他年纪大,只是心里觉得陆惟堪比掷果盈车的潘岳。
年纪轻的郑彰,甚至有些羡慕眼红。
同为年轻人,又是郑家长孙,他想要什么女人自然也有,只是不可能像陆惟这样,什么也不做,就有女郎争先恐后示以爱慕。
陆惟看也不看他们,径自拂袖而去。
章玉碗捡起香囊,似觉得没脸,也匆匆回去。
等回到住处,喊来素和,关上门,她的表情早就变成玩味。
方才那一出闹剧,她自然是得了陆惟的暗示,只是当时她也不晓得陆惟想做什么。
当着素和的面,章玉碗打开香囊。
里面除了原本的香料之外,还多了一张纸条。
纸条上是陆惟的字迹。
章玉碗先是面露惊讶,又微微蹙眉,而后将纸条烧掉。
素和也没问,只是安静等着。
“你现在能不能离开山庄?”她问道。
素和想了想道:“如果就我一个,应该可以。我打听过了,因为这里住的人多,他们灶房每晚都要收拾清扫,往外运些残羹剩菜和厨余的废弃东西出去,后门也会打开半个时辰,我这两天打着给您送夜宵点心的旗号,跟几个灶房仆役都混熟了,想趁机出去不难,正好这个时候就是!殿下,您是要让我出去做什么吗?”

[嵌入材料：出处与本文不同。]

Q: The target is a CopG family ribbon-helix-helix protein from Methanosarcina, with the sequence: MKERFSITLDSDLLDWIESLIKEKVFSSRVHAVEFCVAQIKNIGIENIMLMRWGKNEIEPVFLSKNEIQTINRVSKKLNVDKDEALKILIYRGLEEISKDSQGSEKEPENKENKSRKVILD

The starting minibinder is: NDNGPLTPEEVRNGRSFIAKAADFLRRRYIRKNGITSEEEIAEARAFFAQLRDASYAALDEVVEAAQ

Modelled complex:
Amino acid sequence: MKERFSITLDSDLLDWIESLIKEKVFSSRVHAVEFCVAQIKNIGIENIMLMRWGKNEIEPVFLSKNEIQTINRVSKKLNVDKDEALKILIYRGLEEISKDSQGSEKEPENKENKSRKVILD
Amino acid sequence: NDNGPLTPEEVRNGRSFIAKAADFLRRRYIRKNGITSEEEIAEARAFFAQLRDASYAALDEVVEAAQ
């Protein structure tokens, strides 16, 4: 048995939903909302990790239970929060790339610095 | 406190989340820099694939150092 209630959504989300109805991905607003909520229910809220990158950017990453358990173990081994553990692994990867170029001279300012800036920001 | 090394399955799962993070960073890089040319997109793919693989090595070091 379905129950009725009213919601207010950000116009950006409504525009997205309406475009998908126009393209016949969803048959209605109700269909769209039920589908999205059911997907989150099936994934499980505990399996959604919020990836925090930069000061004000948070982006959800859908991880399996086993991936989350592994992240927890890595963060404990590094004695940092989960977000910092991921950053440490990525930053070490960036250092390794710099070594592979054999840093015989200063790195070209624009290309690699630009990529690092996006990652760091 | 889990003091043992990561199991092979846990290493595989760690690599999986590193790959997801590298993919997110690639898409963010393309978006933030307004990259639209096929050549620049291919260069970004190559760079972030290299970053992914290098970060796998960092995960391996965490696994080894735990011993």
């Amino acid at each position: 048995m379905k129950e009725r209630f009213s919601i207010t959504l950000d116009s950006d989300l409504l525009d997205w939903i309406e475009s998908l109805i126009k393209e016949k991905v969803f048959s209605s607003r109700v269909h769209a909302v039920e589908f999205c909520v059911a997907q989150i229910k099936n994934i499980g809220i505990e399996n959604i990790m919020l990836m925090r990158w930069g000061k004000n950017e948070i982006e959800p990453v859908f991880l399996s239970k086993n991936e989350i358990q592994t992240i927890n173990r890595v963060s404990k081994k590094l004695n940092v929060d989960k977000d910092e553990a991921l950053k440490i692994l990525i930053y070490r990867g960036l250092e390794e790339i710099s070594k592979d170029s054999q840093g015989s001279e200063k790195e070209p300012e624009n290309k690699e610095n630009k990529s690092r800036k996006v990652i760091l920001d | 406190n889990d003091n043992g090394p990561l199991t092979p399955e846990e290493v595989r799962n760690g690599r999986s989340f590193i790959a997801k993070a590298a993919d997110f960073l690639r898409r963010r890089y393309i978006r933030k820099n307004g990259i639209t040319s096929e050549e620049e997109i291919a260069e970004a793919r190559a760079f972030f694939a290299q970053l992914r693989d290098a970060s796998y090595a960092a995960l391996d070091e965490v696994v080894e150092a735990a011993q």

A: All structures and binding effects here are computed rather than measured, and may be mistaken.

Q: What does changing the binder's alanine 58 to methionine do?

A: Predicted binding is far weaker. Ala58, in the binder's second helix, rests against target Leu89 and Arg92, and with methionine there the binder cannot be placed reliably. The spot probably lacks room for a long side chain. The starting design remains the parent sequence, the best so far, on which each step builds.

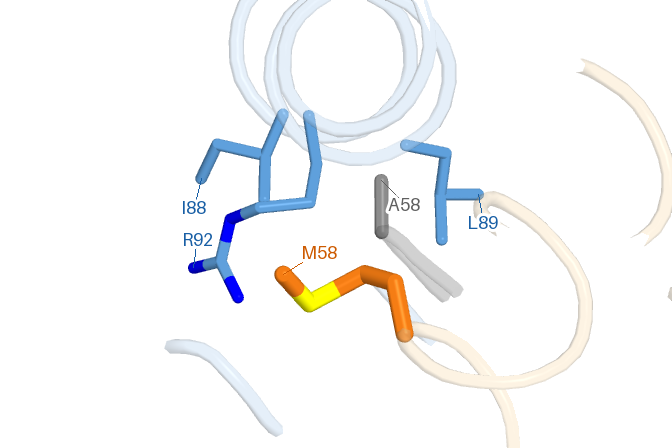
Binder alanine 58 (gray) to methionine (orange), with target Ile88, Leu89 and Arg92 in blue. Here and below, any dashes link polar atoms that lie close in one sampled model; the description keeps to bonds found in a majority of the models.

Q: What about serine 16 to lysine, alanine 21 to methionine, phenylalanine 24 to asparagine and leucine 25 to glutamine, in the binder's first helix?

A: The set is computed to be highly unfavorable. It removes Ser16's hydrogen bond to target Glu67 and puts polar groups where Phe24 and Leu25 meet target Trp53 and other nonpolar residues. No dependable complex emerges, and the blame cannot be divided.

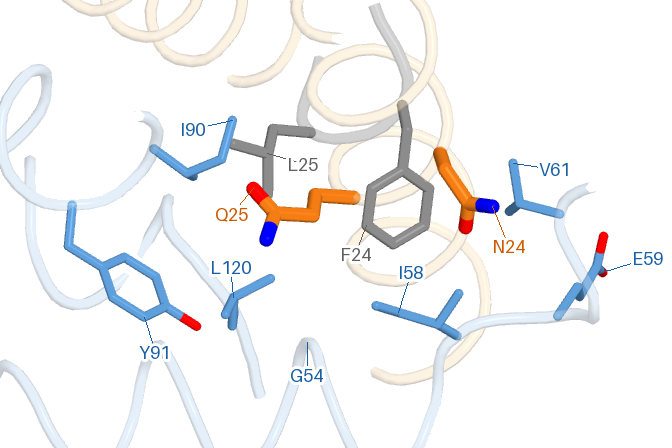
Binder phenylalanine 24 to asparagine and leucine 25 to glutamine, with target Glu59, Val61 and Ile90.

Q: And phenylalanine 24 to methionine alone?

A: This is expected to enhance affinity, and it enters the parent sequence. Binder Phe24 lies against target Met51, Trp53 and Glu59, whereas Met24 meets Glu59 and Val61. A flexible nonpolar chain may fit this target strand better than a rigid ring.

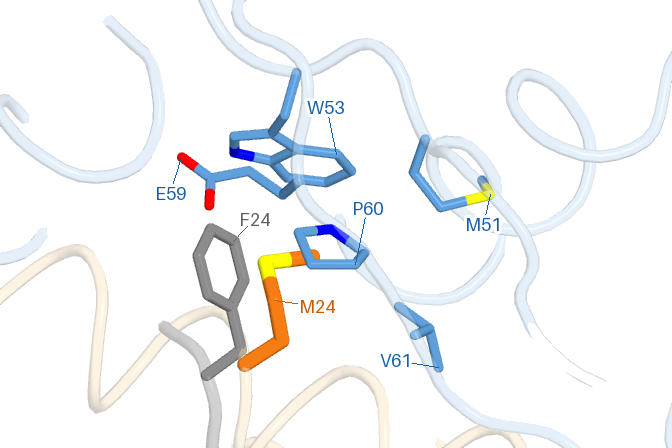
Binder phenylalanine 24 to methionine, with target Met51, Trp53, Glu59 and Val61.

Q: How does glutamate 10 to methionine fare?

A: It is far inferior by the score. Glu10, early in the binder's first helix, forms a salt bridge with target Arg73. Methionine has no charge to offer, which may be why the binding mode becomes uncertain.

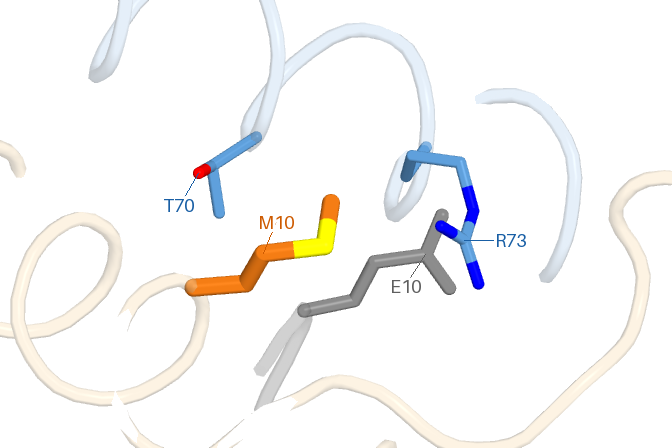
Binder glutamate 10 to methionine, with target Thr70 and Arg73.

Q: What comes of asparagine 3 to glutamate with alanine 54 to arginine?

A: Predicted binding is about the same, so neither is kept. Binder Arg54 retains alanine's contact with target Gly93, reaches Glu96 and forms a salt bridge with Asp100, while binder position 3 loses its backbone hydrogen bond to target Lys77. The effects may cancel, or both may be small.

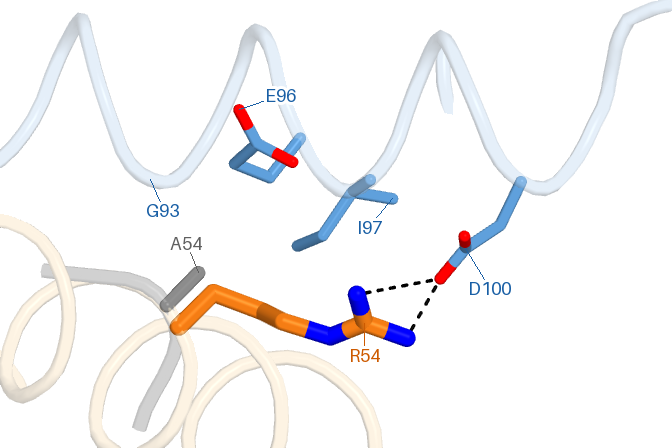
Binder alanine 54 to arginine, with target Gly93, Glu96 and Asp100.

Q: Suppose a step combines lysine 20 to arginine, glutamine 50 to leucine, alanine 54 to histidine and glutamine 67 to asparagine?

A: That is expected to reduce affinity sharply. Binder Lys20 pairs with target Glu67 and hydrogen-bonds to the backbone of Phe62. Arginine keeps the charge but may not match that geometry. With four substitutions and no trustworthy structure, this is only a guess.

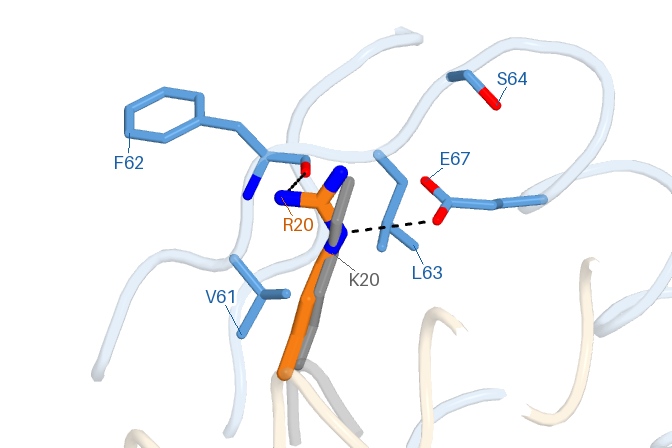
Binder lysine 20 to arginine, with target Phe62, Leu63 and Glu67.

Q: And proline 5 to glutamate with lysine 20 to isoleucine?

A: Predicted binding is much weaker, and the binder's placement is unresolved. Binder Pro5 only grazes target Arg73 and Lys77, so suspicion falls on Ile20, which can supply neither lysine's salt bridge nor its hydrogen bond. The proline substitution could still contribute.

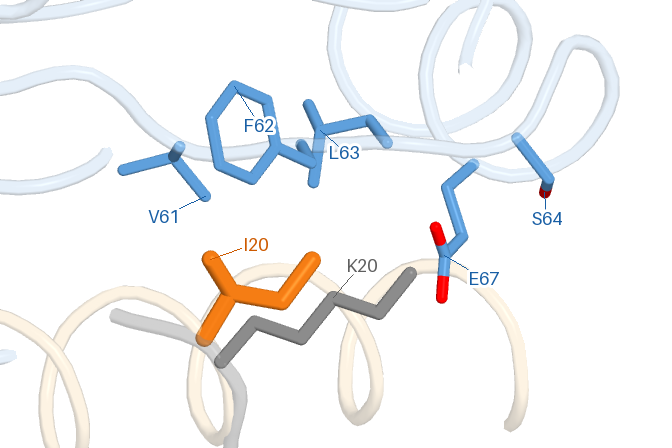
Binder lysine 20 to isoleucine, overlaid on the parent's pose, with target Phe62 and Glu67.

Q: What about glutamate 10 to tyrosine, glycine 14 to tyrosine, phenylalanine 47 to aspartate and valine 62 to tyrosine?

章玉碗沉吟道:“陆惟想让我们去救柳琦。他认为柳家人现在回去的话,半道上可能会遭截杀,而且对方绝不会给他们生还回城的机会。”
陆无事跟在陆惟左右,离开山庄容易被发现,素和的存在更为隐蔽,至今章玉碗很少带着他到处晃,他也已经把山庄内外路线都摸清楚了。
素和啊的一声,惊愕交加:“竟已严重到如此地步了?”
章玉碗点点头:“你出去之后,马上直接去找侯公度,要快!柳琦他们收拾东西马上要离开,你的时间也不多了!”
第119章
郑彰快步跟在郑漓后面,见父亲头也不回,几次想要出声,等到进了屋子,终于忍不住——
“就这么让柳琦他们走了吗,我们……”
郑漓抬起手,制止他说下去。
郑彰只好悻悻闭嘴。
郑漓屏退左右,这才朝陆惟拱手:“方才之事,有劳陆廷尉出手相助了。”
陆惟:“我也是实话实说,郑郎君不必客气。”
郑漓带着心照不宣的笑容:“我明白,我都明白!明日父亲宴请贵客,不知陆廷尉,是否有兴趣列席?”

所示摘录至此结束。